A Real-Time Star Tailing Removal Method Based on Fast Blur Kernel Estimations

The number of star points and the accuracy of star centroid extraction are the key factors that affect the performance of the star sensor under high dynamic conditions. The motion blur results in the star point trailing, which consequently leads to the decline of star centroid extraction accuracy and in some cases lead to extraction failure. In order to improve the dynamic performance of the star sensor, in this work, we propose a real-time star trailing removal method based on fast blur kernel estimation. First, in order to minimize the influence of noise on parameter estimation, we use principal component analysis (PCA) in the dual-frequency spectrum domain to estimate the angle of blur kernel. In addition, an adjustable weighting method is proposed to estimate the length of blur kernel. So, we are able to quickly estimate the high-precision blur kernel based on a single degraded image.
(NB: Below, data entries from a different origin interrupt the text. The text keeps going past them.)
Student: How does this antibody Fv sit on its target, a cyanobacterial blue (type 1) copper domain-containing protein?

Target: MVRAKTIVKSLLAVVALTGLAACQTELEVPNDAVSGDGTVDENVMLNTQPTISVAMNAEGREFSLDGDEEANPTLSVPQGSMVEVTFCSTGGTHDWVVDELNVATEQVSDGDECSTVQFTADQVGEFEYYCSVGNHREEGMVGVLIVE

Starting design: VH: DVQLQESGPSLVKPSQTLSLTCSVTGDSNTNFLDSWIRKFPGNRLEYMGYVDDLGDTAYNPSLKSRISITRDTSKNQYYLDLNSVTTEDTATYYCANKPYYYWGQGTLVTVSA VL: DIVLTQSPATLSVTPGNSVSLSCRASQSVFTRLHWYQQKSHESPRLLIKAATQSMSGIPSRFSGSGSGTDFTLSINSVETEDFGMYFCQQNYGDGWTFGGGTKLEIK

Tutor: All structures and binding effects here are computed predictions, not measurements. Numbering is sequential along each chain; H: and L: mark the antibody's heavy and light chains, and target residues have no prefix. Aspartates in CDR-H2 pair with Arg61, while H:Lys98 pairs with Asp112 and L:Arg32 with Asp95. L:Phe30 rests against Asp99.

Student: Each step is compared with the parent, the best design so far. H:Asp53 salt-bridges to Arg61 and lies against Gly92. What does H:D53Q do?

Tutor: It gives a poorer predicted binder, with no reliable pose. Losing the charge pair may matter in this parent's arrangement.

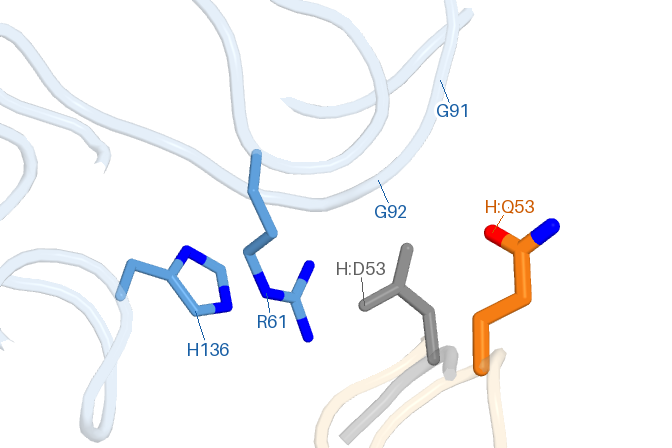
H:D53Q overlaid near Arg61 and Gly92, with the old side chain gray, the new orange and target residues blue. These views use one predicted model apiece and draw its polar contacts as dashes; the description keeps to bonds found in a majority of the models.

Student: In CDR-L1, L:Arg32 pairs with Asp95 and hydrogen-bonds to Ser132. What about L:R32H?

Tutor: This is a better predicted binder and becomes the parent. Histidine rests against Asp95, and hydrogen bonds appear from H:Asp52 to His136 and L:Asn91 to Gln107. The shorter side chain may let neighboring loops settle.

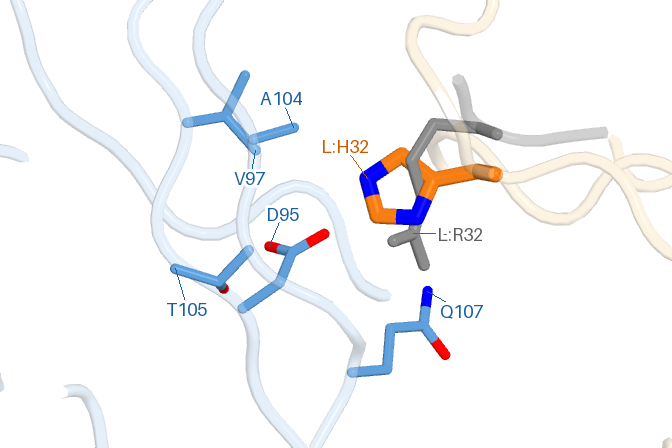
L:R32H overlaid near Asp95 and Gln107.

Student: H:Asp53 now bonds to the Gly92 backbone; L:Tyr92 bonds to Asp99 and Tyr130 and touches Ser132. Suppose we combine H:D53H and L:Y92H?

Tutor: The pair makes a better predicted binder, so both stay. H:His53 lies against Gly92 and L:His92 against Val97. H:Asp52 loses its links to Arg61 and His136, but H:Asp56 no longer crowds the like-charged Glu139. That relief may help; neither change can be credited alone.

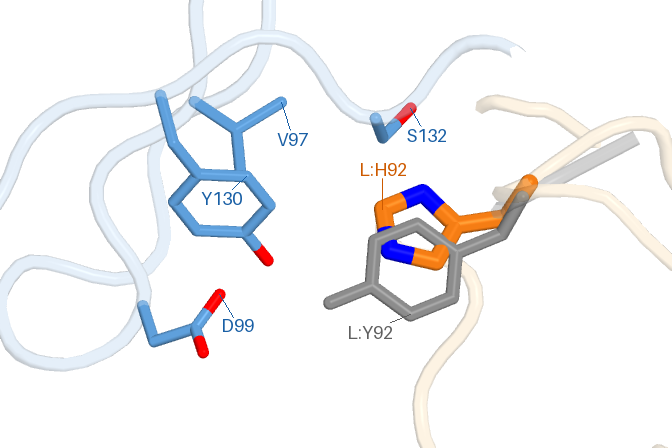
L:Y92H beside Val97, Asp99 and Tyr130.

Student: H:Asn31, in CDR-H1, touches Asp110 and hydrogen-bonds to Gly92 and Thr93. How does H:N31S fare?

Moreover, an area filtering method based on the hyper-Laplacian prior recovery algorithm is also proposed. This algorithm quickly reconstructs the star points in the tracking windows and effectively removes the star point tailing in real time. The computational efficiency of the proposed algorithm is 5 times superior to the traditional method and 15 times superior to the existing accelerated iterative method. The experimental results show that the proposed algorithm removes the trailing star quickly and effectively, under low SNR. In addition, the proposed method effectively improves the number of extracted star points and the accuracies of star centroids.